Menurut Suardana, keputusan koalisi akan ditentukan oleh DPP, namun langkah awal ini dilakukan sebagai bentuk menghormati PDIP yang meraih perolehan kursi besar dalam pemilu sebelumnya. “Kami mengawali silaturahmi ke PDIP dengan harapan bisa bersinergi demi kepentingan masyarakat,” ungkapnya dikonfirmasi, Minggu (5/5).
Desakan dari kader dan tokoh senior Golkar juga turut mengarahkan pandangan untuk berkoalisi dengan PDIP. Namun, terkait kekecewaan dengan kepemimpinan sebelumnya, Suardana enggan memberikan komentar, mengatakan bahwa pertemuan tersebut adalah awal dari evaluasi dan implementasi strategi menjelang Pilkada.
“Sebagai langkah awal untuk menyiapkan diri, Partai Golkar maupun partai lain pasti akan menginginkan kemenangan dalam merebut kursi kepemimpinan,” jelasnya.

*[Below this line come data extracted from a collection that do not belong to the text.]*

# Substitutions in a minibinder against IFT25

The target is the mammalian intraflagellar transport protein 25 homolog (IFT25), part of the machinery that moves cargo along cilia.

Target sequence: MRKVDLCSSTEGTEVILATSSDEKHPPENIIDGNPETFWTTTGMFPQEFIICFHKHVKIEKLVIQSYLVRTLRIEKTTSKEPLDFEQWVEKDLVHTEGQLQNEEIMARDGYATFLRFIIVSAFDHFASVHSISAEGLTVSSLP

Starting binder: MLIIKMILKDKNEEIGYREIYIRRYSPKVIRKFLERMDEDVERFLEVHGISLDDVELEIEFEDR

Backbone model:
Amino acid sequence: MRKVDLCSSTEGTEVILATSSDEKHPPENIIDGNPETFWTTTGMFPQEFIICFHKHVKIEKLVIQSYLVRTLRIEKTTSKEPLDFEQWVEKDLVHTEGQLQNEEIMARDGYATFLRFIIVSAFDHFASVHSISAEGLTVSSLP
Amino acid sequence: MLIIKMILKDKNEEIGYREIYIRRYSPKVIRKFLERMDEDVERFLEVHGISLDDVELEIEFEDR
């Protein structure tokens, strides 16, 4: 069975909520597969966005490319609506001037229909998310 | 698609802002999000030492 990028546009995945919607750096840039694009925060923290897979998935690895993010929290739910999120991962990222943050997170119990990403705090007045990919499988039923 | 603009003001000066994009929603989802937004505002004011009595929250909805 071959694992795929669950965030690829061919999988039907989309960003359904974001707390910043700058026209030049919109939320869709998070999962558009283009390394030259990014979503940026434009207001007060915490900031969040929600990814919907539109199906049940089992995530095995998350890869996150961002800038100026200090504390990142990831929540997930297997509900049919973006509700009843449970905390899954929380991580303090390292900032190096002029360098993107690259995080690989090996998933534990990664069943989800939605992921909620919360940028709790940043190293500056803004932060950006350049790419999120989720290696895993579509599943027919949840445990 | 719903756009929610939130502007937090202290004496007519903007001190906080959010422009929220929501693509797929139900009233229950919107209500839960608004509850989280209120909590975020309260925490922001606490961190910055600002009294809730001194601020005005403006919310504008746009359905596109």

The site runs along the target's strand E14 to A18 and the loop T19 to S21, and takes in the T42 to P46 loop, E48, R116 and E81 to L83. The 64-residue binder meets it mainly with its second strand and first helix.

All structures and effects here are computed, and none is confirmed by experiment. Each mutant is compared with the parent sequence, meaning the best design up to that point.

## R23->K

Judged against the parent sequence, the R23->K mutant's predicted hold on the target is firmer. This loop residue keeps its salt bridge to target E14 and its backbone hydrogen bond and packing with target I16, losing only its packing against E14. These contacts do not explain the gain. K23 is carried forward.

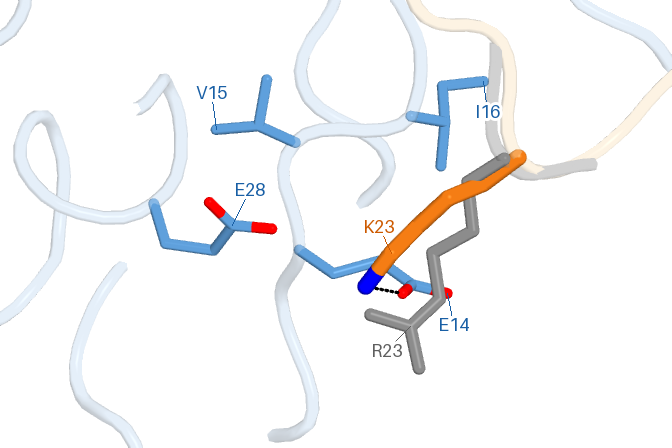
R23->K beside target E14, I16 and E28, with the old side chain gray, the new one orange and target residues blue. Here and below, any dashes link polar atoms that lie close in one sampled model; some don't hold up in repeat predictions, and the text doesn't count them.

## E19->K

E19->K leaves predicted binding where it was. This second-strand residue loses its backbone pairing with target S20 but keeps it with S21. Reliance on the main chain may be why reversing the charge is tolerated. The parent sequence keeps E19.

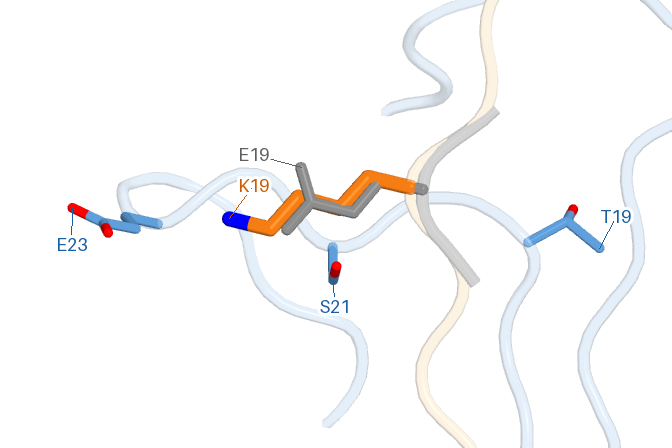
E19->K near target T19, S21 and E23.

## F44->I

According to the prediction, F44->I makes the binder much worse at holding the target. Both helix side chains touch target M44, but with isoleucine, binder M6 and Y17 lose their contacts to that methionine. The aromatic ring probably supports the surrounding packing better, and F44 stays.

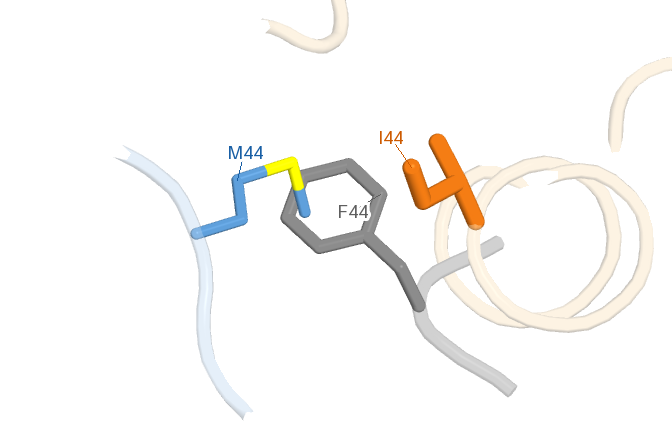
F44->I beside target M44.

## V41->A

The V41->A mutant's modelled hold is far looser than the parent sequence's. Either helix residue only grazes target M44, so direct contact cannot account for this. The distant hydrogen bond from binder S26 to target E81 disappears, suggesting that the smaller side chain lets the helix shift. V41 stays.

Sementara itu, Ketua DPC PDIP Jembrana, I Made Kembang Hartawan, menyambut baik langkah silaturahmi dari Golkar, menyatakan bahwa kedua partai memiliki sejarah panjang kerjasama dan melihat dinamika politik saat ini. “Kami sangat terbuka untuk membangun Jembrana bersama-sama dan membuka pintu seluasnya bagi partai lain yang ingin bergabung,” jelasnya.
Langkah ini diyakini sebagai komunikasi awal menuju kesepakatan koalisi di masa mendatang, dengan harapan untuk memenangkan Pilkada dan membangun Jembrana secara bersama-sama.